## Dataset records
# # # # # # #

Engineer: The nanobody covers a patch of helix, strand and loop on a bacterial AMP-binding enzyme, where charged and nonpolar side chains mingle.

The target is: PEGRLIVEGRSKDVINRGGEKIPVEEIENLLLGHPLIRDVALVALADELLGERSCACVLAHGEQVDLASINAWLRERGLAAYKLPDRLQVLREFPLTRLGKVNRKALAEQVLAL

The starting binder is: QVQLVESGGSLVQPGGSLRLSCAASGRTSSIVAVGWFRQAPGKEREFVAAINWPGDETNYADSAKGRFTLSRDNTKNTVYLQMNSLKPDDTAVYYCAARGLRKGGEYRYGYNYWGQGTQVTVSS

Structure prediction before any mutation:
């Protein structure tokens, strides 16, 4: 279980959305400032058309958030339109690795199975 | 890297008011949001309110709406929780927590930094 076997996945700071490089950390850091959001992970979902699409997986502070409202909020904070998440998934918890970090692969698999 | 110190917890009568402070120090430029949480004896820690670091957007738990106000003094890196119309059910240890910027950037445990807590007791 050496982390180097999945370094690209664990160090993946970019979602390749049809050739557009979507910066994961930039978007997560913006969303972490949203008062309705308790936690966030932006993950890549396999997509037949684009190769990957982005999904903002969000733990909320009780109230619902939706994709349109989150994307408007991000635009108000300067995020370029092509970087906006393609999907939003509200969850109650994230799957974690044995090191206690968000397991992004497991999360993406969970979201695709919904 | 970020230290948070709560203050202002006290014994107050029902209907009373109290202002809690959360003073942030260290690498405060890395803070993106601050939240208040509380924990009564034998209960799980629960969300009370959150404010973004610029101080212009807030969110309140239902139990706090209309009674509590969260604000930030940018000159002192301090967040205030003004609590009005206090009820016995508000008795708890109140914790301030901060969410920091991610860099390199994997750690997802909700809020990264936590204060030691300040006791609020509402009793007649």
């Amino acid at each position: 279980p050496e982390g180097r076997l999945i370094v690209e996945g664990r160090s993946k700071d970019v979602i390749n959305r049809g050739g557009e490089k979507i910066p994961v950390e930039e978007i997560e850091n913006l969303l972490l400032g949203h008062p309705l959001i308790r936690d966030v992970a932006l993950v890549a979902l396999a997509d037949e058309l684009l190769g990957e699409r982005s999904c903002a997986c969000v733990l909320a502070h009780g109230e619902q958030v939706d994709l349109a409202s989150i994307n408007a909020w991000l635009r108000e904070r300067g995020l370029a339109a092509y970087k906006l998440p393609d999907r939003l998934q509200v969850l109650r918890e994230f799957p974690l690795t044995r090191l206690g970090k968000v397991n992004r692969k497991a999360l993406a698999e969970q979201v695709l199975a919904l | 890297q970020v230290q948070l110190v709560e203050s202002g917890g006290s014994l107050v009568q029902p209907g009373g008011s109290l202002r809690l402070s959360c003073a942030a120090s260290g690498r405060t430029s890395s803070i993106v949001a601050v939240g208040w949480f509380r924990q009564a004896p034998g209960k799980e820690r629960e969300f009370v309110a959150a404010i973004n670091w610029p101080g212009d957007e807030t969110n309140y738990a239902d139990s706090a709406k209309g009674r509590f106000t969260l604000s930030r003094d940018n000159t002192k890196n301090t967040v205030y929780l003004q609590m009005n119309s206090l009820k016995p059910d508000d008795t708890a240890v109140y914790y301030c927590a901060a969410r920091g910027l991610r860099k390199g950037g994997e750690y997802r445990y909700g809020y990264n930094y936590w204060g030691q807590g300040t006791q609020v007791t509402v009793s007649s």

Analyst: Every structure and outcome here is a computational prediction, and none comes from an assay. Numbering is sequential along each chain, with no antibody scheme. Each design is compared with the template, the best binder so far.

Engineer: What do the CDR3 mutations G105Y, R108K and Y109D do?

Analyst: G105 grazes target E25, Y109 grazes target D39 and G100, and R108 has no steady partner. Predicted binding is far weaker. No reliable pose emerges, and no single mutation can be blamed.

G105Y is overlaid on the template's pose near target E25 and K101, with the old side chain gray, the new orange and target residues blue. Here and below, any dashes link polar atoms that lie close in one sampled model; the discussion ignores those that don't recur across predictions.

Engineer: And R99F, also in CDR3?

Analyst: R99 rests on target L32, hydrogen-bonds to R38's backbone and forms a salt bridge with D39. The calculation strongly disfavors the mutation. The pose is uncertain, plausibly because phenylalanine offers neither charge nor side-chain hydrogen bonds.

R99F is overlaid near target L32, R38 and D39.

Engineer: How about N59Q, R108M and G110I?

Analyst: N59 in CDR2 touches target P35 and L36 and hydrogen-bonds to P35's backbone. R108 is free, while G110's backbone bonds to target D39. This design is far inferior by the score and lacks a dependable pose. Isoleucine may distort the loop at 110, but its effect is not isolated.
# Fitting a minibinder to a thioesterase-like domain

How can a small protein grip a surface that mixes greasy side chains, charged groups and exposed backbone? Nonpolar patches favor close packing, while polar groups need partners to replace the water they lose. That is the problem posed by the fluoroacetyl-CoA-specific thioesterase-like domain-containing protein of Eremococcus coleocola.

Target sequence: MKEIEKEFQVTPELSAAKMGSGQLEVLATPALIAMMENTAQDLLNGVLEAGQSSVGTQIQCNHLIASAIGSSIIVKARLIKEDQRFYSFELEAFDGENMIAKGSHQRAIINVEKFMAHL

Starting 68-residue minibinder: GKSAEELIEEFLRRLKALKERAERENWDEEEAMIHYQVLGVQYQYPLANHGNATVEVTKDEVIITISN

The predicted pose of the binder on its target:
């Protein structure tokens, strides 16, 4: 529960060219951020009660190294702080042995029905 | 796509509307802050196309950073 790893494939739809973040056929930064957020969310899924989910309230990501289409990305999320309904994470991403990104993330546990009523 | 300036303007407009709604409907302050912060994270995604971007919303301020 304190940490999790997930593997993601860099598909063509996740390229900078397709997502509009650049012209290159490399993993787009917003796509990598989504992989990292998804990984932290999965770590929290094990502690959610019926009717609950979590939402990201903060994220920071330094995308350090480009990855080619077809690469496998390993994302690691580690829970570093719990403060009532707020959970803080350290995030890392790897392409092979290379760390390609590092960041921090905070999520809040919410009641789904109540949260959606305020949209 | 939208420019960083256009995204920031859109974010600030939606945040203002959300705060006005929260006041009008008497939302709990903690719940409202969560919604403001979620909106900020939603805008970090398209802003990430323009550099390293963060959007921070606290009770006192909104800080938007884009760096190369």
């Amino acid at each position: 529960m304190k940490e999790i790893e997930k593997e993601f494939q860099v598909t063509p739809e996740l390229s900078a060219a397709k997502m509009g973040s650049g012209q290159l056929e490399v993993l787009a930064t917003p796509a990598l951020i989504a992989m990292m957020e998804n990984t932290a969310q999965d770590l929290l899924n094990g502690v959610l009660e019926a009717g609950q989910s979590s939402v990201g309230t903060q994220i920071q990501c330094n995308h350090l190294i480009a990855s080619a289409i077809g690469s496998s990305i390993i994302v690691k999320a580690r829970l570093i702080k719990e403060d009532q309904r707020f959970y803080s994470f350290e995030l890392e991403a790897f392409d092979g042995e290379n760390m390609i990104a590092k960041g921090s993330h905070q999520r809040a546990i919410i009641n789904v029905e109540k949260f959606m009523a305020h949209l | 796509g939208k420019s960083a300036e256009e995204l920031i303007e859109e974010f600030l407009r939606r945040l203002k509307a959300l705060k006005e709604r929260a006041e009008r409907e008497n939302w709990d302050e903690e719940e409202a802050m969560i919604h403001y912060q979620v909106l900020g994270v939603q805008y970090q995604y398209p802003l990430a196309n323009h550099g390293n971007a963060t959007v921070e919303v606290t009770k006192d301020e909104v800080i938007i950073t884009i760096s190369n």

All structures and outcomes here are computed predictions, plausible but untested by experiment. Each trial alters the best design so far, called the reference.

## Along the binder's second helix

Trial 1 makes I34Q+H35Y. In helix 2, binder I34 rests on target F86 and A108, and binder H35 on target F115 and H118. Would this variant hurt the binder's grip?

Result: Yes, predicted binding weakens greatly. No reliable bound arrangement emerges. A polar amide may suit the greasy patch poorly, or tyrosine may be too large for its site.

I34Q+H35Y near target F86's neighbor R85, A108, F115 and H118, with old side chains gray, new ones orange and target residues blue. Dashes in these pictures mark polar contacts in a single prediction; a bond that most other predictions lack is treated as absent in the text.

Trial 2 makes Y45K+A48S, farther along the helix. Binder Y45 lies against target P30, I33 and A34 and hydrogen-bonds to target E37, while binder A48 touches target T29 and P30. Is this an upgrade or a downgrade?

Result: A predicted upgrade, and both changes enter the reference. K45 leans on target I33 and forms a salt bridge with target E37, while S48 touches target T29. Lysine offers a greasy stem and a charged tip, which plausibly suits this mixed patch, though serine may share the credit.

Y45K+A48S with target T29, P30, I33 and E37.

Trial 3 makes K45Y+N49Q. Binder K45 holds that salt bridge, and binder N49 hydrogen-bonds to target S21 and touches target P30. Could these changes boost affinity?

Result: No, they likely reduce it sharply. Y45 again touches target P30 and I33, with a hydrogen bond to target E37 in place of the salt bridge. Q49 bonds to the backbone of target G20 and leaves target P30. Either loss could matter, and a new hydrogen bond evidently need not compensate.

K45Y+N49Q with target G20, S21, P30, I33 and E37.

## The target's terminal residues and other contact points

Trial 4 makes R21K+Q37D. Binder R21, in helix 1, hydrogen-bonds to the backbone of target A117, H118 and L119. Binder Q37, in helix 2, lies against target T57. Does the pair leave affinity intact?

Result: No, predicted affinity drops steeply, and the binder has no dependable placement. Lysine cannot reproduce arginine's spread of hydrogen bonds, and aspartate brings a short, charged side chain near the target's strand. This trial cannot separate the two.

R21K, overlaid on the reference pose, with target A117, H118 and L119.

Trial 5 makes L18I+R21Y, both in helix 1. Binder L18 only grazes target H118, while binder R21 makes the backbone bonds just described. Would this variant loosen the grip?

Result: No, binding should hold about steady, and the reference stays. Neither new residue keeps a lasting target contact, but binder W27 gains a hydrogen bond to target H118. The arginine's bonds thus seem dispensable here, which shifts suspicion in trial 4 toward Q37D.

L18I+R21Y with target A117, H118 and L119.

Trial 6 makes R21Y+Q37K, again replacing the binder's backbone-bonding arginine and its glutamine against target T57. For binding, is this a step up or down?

# # # # # # #

## WORK REQUEST
In the entries above, find every line with the word "other" and list it.

## RESPONSE TO THIS TASK
I34Q+H35Y near target F86's neighbor R85, A108, F115 and H118, with old side chains gray, new ones orange and target residues blue. Dashes in these pictures mark polar contacts in a single prediction; a bond that most other predictions lack is treated as absent in the text.
## The target's terminal residues and other contact points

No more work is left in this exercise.